* WHAT YOU NEED TO DO
Look for the string "template" in the listing below, then copy every line that has it.

* TASK MATERIAL
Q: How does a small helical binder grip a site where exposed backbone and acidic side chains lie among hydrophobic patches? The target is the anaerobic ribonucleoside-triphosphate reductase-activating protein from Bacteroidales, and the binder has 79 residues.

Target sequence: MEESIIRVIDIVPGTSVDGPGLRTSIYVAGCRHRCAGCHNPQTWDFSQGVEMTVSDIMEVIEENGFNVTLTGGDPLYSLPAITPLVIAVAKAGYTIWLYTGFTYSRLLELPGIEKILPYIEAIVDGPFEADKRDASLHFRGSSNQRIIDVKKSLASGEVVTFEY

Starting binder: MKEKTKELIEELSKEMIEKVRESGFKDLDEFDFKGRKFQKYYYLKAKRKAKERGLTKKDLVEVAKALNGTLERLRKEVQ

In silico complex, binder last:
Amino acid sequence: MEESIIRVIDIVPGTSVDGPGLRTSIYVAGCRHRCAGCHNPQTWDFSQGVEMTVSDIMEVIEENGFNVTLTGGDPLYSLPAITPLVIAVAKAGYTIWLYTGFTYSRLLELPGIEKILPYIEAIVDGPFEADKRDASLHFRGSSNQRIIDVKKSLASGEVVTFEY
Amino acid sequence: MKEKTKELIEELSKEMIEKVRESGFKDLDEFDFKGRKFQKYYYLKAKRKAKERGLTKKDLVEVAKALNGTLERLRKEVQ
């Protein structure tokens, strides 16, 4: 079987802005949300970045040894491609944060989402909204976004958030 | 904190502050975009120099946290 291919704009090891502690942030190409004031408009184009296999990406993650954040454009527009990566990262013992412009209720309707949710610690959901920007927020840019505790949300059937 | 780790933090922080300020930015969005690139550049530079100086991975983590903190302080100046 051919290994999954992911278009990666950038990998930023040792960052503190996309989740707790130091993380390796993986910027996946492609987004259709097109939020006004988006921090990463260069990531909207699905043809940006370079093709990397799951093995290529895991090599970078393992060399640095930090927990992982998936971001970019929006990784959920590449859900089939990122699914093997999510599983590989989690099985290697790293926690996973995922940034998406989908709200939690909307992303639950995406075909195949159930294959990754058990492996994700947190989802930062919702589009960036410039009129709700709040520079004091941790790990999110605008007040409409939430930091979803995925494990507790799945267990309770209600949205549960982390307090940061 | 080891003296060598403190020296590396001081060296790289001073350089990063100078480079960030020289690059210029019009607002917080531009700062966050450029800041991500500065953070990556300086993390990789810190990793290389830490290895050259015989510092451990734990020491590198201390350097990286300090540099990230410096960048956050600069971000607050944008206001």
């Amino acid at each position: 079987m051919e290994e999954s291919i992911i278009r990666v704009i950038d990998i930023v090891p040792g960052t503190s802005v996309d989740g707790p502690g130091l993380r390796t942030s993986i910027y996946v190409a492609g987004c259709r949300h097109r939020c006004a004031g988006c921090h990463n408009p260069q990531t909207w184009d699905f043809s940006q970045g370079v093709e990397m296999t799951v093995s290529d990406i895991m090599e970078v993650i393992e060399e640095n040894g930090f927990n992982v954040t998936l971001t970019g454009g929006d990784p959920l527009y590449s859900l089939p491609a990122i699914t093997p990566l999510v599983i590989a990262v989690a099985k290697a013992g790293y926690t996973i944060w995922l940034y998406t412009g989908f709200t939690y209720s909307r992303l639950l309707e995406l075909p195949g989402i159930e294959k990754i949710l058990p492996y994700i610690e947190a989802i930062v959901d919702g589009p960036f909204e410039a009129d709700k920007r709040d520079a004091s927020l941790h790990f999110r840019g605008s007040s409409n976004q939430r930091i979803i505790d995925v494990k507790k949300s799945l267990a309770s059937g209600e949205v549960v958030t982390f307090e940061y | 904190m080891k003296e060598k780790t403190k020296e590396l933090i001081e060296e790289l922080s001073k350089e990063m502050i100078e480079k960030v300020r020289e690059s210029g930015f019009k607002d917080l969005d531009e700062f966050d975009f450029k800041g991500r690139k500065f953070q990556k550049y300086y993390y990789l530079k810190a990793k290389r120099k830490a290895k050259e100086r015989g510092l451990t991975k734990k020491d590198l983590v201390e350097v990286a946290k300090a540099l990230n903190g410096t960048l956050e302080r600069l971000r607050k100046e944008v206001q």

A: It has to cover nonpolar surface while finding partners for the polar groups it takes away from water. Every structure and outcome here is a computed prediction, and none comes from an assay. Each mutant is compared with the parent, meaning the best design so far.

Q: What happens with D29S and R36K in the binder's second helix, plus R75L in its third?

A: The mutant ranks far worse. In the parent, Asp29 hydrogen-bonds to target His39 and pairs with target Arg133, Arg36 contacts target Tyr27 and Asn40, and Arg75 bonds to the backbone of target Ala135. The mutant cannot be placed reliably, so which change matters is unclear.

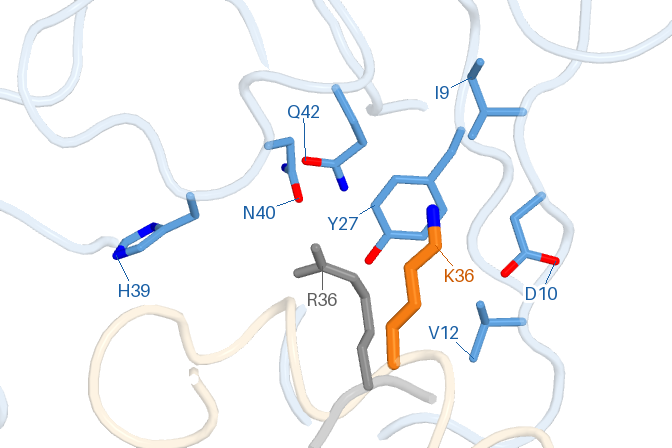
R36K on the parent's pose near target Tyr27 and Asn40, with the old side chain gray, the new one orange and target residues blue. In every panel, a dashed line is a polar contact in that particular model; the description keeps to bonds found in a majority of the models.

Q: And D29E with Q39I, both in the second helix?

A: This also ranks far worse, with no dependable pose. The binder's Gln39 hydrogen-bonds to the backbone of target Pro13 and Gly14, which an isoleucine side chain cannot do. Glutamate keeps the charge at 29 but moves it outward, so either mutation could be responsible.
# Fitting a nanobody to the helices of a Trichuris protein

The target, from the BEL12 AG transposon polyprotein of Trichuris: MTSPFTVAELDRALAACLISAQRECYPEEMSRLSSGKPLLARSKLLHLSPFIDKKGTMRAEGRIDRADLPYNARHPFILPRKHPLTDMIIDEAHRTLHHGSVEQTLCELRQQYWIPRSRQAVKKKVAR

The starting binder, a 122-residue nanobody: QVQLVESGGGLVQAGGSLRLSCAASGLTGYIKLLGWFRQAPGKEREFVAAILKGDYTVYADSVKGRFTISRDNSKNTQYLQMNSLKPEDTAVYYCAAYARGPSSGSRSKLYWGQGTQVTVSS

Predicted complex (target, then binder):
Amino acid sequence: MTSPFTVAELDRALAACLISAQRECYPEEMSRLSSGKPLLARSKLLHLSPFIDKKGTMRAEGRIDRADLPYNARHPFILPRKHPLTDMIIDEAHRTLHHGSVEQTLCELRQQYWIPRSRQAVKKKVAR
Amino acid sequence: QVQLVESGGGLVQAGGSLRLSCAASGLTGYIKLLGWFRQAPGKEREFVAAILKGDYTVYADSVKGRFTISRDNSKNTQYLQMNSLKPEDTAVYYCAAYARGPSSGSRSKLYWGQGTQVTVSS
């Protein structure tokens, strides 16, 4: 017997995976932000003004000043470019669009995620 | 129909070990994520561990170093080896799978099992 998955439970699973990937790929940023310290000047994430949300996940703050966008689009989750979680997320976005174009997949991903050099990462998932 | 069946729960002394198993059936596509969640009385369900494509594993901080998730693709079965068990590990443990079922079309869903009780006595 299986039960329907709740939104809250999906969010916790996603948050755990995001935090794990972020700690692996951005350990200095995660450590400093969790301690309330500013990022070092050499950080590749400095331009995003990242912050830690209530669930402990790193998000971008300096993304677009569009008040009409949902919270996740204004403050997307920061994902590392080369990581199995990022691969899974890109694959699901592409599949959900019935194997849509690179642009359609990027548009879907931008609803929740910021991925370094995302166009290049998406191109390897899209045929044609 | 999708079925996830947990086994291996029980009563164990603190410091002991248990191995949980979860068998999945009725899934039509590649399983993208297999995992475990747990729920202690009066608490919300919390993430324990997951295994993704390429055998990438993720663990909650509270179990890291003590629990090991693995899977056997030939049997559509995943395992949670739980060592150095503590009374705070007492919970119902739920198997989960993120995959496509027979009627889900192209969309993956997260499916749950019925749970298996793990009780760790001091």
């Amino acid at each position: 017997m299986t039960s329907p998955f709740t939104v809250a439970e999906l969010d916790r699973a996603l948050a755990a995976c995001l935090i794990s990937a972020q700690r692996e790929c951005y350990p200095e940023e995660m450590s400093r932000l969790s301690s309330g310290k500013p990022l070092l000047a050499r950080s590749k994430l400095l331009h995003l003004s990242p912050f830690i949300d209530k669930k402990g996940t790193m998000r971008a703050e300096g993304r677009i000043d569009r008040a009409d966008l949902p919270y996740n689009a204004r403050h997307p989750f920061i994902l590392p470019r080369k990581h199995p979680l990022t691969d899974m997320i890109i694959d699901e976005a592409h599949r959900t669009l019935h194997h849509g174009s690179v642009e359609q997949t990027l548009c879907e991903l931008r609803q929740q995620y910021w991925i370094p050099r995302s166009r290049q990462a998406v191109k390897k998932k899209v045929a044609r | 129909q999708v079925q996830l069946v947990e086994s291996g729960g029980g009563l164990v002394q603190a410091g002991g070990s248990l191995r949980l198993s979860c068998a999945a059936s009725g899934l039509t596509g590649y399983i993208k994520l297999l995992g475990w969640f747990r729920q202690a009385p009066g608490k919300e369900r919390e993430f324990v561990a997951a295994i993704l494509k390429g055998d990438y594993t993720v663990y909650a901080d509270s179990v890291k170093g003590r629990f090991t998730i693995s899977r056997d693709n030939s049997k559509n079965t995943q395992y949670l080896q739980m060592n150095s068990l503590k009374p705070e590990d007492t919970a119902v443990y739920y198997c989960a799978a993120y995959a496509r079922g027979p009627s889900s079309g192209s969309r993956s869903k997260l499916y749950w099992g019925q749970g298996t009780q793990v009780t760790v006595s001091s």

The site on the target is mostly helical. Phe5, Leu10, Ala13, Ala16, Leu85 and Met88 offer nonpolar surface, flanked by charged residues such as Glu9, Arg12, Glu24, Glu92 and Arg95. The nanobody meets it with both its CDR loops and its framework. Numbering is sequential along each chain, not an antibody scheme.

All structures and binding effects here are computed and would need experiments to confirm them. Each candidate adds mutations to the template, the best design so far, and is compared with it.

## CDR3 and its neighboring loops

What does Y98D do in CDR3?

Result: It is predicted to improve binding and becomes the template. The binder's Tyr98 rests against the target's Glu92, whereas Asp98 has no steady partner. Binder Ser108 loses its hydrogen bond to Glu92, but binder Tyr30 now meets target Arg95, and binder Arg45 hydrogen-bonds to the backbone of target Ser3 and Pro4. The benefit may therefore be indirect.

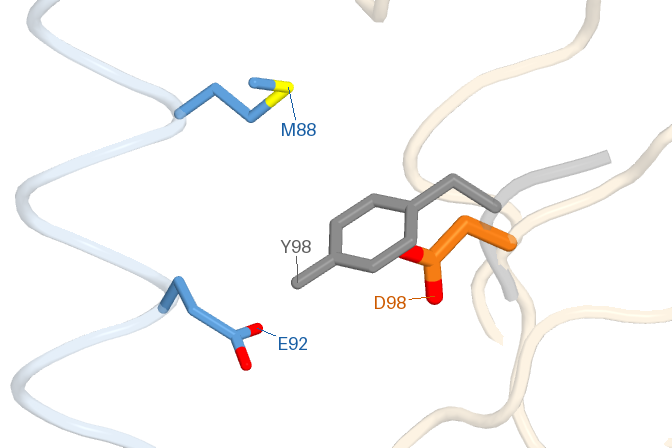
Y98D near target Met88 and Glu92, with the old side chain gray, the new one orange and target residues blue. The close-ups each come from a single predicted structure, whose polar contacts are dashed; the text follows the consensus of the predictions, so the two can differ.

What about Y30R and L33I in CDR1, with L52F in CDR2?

* ANSWER TO THIS EXERCISE
All structures and binding effects here are computed and would need experiments to confirm them. Each candidate adds mutations to the template, the best design so far, and is compared with it.
Result: It is predicted to improve binding and becomes the template. The binder's Tyr98 rests against the target's Glu92, whereas Asp98 has no steady partner. Binder Ser108 loses its hydrogen bond to Glu92, but binder Tyr30 now meets target Arg95, and binder Arg45 hydrogen-bonds to the backbone of target Ser3 and Pro4. The benefit may therefore be indirect.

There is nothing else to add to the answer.